*DIRECTIONS FOR THIS TASK:* Go to the line containing "HC D103H beside" and return it and each line after it exactly, through the end of the data below, and nothing more.

Records drawn from a dataset
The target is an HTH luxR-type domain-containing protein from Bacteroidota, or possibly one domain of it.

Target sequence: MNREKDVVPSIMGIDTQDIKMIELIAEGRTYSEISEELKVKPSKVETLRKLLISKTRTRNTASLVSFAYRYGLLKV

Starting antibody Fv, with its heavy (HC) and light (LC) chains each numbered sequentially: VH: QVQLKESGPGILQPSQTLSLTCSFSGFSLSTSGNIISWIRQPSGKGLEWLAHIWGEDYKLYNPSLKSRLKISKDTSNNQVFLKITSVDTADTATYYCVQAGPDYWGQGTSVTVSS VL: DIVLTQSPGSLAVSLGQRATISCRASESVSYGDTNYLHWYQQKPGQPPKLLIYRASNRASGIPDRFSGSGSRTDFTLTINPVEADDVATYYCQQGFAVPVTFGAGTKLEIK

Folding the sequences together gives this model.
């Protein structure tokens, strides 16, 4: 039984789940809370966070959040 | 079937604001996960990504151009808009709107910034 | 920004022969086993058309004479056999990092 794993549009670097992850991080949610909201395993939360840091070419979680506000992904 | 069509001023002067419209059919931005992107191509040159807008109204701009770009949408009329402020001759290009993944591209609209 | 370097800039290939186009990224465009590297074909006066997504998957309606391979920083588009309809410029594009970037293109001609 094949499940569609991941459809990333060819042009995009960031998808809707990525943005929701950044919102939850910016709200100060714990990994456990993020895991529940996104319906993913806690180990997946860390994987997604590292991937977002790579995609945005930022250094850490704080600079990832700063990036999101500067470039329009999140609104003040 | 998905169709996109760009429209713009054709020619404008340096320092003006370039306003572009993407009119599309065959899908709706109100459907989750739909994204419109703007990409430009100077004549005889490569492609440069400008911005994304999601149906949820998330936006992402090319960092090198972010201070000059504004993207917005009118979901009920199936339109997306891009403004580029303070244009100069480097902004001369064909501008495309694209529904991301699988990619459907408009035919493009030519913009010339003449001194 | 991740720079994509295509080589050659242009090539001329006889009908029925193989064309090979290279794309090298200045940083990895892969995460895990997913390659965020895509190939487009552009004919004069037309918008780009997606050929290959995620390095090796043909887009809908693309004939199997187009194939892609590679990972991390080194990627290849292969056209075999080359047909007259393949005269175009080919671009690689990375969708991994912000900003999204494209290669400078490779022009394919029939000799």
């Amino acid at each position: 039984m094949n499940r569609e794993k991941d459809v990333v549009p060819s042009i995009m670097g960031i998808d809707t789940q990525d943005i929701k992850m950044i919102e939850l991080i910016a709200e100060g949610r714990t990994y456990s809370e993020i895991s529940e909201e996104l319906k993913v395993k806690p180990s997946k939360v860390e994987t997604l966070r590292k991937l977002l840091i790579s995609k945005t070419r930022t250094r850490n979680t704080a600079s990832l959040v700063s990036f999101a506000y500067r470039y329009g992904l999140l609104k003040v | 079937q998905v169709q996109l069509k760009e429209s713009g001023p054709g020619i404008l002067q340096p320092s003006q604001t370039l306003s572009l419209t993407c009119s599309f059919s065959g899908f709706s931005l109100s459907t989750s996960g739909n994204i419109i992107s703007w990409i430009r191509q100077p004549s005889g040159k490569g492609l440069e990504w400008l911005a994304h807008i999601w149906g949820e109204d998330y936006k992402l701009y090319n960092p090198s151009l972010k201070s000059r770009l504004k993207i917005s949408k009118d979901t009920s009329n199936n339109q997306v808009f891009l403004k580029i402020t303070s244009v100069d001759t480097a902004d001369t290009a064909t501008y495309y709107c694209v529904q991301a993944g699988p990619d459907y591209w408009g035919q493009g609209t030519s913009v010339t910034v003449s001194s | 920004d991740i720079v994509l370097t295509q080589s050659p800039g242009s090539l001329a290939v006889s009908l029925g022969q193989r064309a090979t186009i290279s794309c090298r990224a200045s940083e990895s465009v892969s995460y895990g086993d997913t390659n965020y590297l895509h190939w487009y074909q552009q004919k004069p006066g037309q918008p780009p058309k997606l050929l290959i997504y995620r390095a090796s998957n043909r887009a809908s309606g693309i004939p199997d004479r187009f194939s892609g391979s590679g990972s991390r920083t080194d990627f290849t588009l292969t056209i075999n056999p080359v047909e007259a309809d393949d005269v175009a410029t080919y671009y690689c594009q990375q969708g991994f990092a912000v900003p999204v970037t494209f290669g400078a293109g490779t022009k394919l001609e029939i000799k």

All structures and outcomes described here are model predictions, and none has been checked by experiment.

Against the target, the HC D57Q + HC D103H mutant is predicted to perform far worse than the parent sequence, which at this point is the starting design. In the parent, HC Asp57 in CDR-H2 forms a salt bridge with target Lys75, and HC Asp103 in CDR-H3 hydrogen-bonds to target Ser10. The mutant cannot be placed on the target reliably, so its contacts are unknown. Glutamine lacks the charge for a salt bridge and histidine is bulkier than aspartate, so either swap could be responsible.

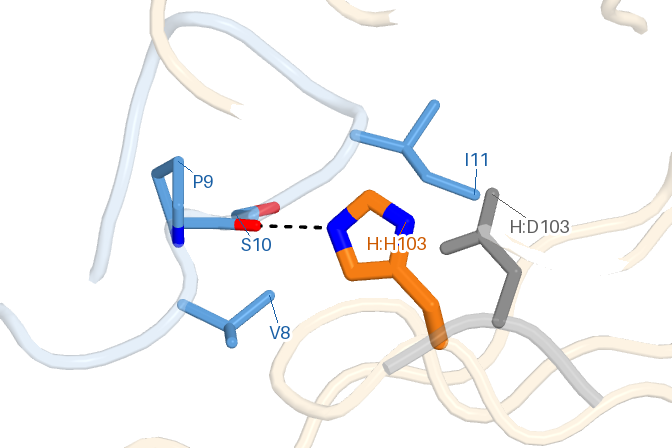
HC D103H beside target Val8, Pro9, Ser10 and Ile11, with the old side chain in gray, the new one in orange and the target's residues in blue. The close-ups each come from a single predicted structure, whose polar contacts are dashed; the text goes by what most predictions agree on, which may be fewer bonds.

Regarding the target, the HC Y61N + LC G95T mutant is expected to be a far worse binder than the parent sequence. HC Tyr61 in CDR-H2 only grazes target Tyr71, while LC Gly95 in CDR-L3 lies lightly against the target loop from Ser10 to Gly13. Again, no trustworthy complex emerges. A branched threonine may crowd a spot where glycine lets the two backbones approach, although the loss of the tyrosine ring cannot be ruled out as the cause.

*SOLUTION TO THIS EXERCISE:*
HC D103H beside target Val8, Pro9, Ser10 and Ile11, with the old side chain in gray, the new one in orange and the target's residues in blue. The close-ups each come from a single predicted structure, whose polar contacts are dashed; the text goes by what most predictions agree on, which may be fewer bonds.

Regarding the target, the HC Y61N + LC G95T mutant is expected to be a far worse binder than the parent sequence. HC Tyr61 in CDR-H2 only grazes target Tyr71, while LC Gly95 in CDR-L3 lies lightly against the target loop from Ser10 to Gly13. Again, no trustworthy complex emerges. A branched threonine may crowd a spot where glycine lets the two backbones approach, although the loss of the tyrosine ring cannot be ruled out as the cause.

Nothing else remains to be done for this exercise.